Exercise description: Skip the pictures. Output only the lines below starting at the line with "A50I enlarged a" and ending at the line with "A50I with target E55, L56 and I59.", both ends included, exactly as they are.

(Items from a dataset)
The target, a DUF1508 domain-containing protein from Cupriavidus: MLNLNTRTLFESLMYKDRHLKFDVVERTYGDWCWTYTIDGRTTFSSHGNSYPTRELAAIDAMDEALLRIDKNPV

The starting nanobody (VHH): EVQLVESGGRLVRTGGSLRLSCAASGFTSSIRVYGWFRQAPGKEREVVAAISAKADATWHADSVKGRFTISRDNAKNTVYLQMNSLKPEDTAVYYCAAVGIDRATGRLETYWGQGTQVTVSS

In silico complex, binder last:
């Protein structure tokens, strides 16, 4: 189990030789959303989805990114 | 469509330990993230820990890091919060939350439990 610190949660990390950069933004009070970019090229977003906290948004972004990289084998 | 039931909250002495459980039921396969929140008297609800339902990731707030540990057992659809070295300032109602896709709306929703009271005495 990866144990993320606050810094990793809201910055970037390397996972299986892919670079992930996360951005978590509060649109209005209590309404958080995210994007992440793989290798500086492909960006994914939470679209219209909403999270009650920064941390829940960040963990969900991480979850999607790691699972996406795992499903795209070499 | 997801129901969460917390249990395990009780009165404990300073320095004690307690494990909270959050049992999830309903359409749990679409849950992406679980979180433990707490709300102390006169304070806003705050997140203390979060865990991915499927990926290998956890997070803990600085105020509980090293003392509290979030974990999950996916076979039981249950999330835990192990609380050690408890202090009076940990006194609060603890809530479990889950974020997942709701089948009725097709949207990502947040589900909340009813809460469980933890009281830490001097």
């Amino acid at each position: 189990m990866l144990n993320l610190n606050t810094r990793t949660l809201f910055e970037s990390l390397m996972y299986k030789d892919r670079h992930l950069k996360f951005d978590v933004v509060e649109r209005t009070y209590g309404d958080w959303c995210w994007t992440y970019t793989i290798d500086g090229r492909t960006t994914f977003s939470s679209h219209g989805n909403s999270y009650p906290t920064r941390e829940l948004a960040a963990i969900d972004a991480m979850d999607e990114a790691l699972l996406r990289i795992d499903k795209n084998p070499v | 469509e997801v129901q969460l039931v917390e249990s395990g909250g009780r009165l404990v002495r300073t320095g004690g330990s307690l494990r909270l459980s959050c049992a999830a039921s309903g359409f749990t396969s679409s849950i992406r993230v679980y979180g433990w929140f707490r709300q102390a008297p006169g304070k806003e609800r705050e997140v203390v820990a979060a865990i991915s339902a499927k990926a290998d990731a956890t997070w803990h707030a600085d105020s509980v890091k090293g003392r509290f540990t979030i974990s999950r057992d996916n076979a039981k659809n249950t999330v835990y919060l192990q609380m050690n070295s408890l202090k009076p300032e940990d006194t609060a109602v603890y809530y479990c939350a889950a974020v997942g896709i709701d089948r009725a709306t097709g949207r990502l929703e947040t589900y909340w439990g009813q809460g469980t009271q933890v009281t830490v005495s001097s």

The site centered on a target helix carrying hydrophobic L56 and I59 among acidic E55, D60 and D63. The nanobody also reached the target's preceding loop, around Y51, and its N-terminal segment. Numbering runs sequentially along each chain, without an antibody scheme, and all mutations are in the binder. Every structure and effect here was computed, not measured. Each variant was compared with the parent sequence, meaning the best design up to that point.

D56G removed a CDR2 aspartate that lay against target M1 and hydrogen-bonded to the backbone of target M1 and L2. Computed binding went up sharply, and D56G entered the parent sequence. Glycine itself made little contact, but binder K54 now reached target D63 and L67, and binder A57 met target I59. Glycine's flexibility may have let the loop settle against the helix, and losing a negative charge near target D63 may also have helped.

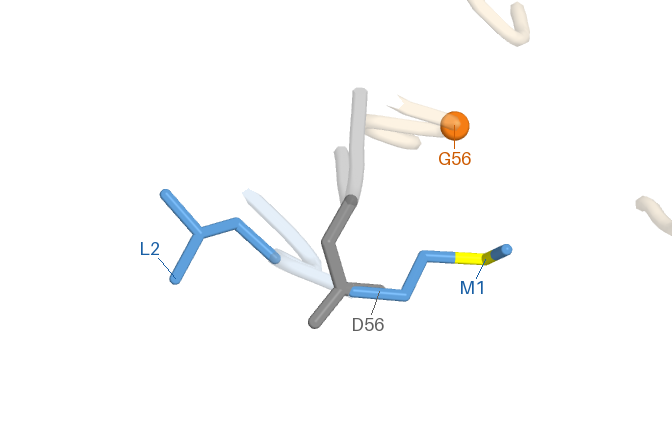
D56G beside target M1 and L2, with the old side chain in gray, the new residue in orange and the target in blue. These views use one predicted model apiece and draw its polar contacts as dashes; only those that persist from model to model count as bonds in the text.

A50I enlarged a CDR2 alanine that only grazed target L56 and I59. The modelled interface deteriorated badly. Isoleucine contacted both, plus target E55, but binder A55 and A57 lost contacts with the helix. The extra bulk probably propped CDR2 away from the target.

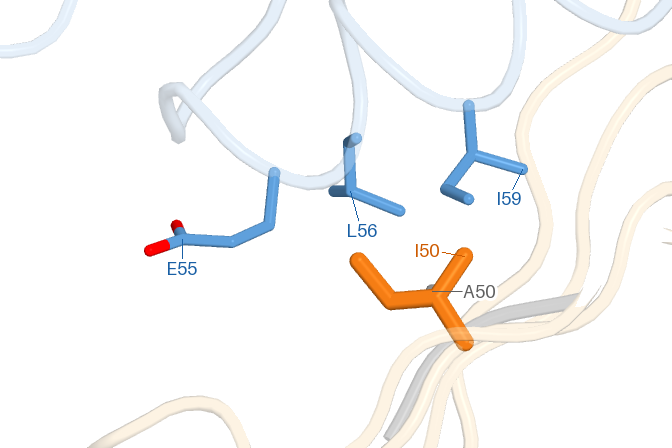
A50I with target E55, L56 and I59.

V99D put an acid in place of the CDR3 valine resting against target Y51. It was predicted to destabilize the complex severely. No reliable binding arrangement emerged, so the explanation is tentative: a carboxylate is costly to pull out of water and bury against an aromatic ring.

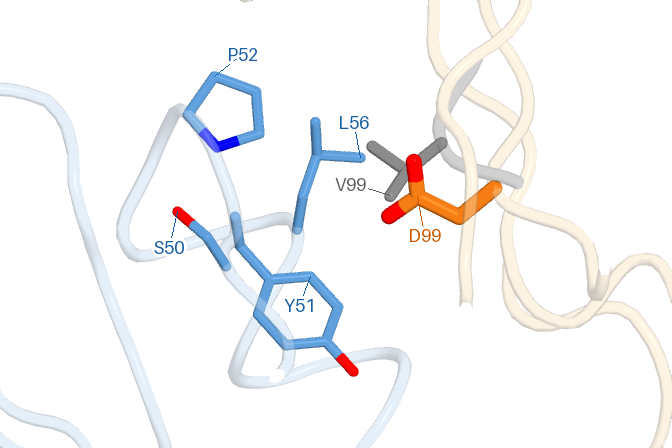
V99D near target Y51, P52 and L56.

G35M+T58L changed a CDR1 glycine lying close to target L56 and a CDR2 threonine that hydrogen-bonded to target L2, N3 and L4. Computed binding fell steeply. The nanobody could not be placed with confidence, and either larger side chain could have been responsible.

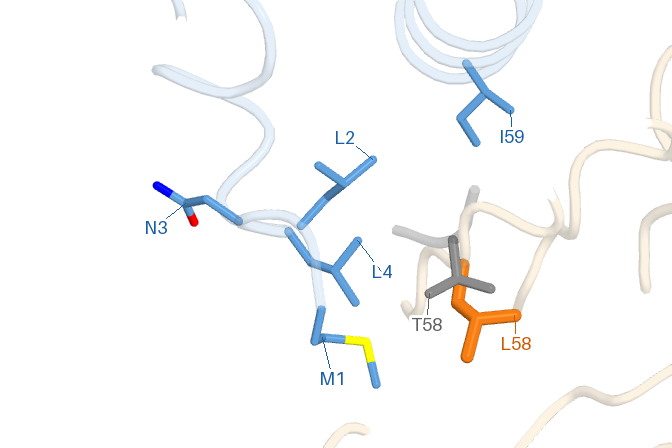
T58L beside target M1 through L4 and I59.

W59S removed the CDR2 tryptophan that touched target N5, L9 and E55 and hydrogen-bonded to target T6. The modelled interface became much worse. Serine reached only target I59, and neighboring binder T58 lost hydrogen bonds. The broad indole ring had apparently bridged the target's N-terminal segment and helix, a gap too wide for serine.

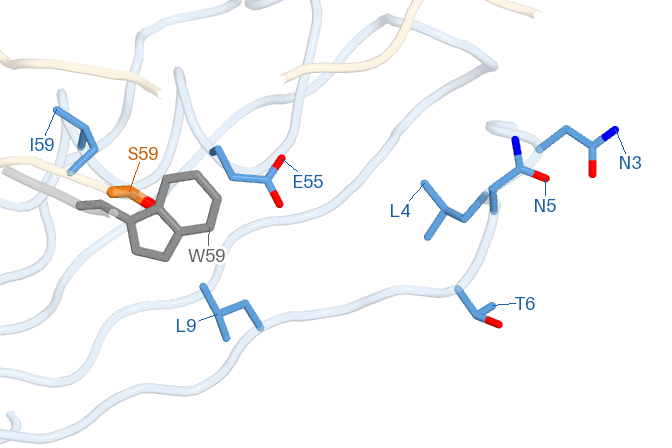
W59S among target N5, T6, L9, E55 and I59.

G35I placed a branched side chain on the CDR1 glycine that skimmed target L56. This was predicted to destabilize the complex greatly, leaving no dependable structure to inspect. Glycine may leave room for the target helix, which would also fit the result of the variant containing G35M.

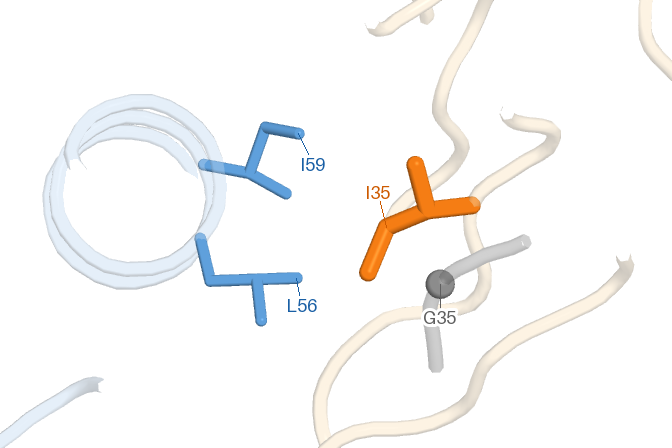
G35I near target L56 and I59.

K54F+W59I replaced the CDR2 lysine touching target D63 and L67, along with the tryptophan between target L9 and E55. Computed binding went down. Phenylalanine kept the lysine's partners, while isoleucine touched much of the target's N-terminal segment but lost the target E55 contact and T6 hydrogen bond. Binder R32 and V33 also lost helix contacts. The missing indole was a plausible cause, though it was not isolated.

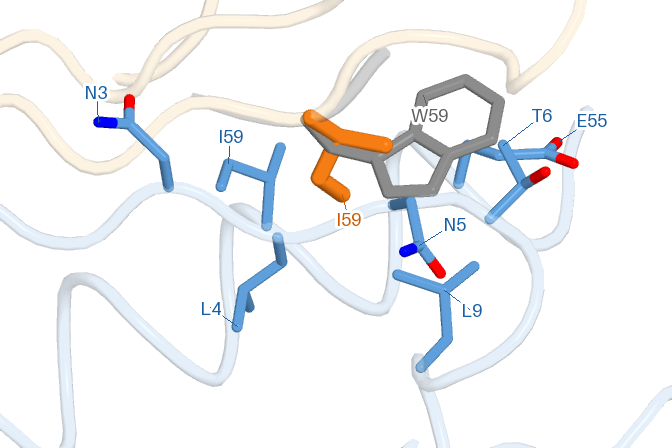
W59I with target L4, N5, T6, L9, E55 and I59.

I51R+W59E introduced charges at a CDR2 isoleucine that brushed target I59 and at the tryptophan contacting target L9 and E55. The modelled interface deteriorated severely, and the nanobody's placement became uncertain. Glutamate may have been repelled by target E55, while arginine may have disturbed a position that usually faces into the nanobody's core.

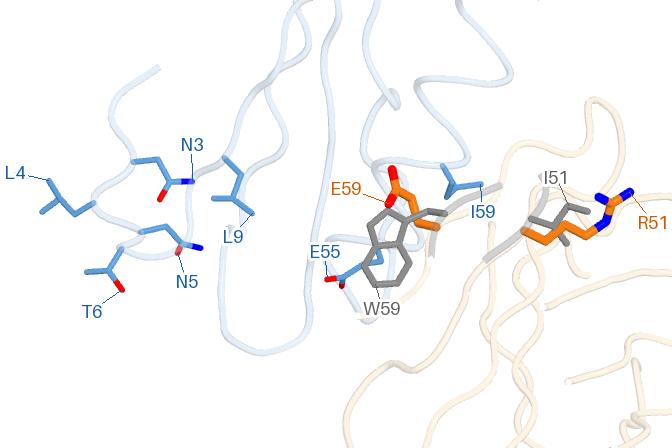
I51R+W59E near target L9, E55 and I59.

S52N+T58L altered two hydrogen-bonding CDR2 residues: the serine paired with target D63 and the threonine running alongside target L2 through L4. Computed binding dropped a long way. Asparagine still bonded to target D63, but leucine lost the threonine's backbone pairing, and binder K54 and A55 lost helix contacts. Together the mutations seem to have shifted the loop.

Written answer:
A50I enlarged a CDR2 alanine that only grazed target L56 and I59. The modelled interface deteriorated badly. Isoleucine contacted both, plus target E55, but binder A55 and A57 lost contacts with the helix. The extra bulk probably propped CDR2 away from the target.

A50I with target E55, L56 and I59.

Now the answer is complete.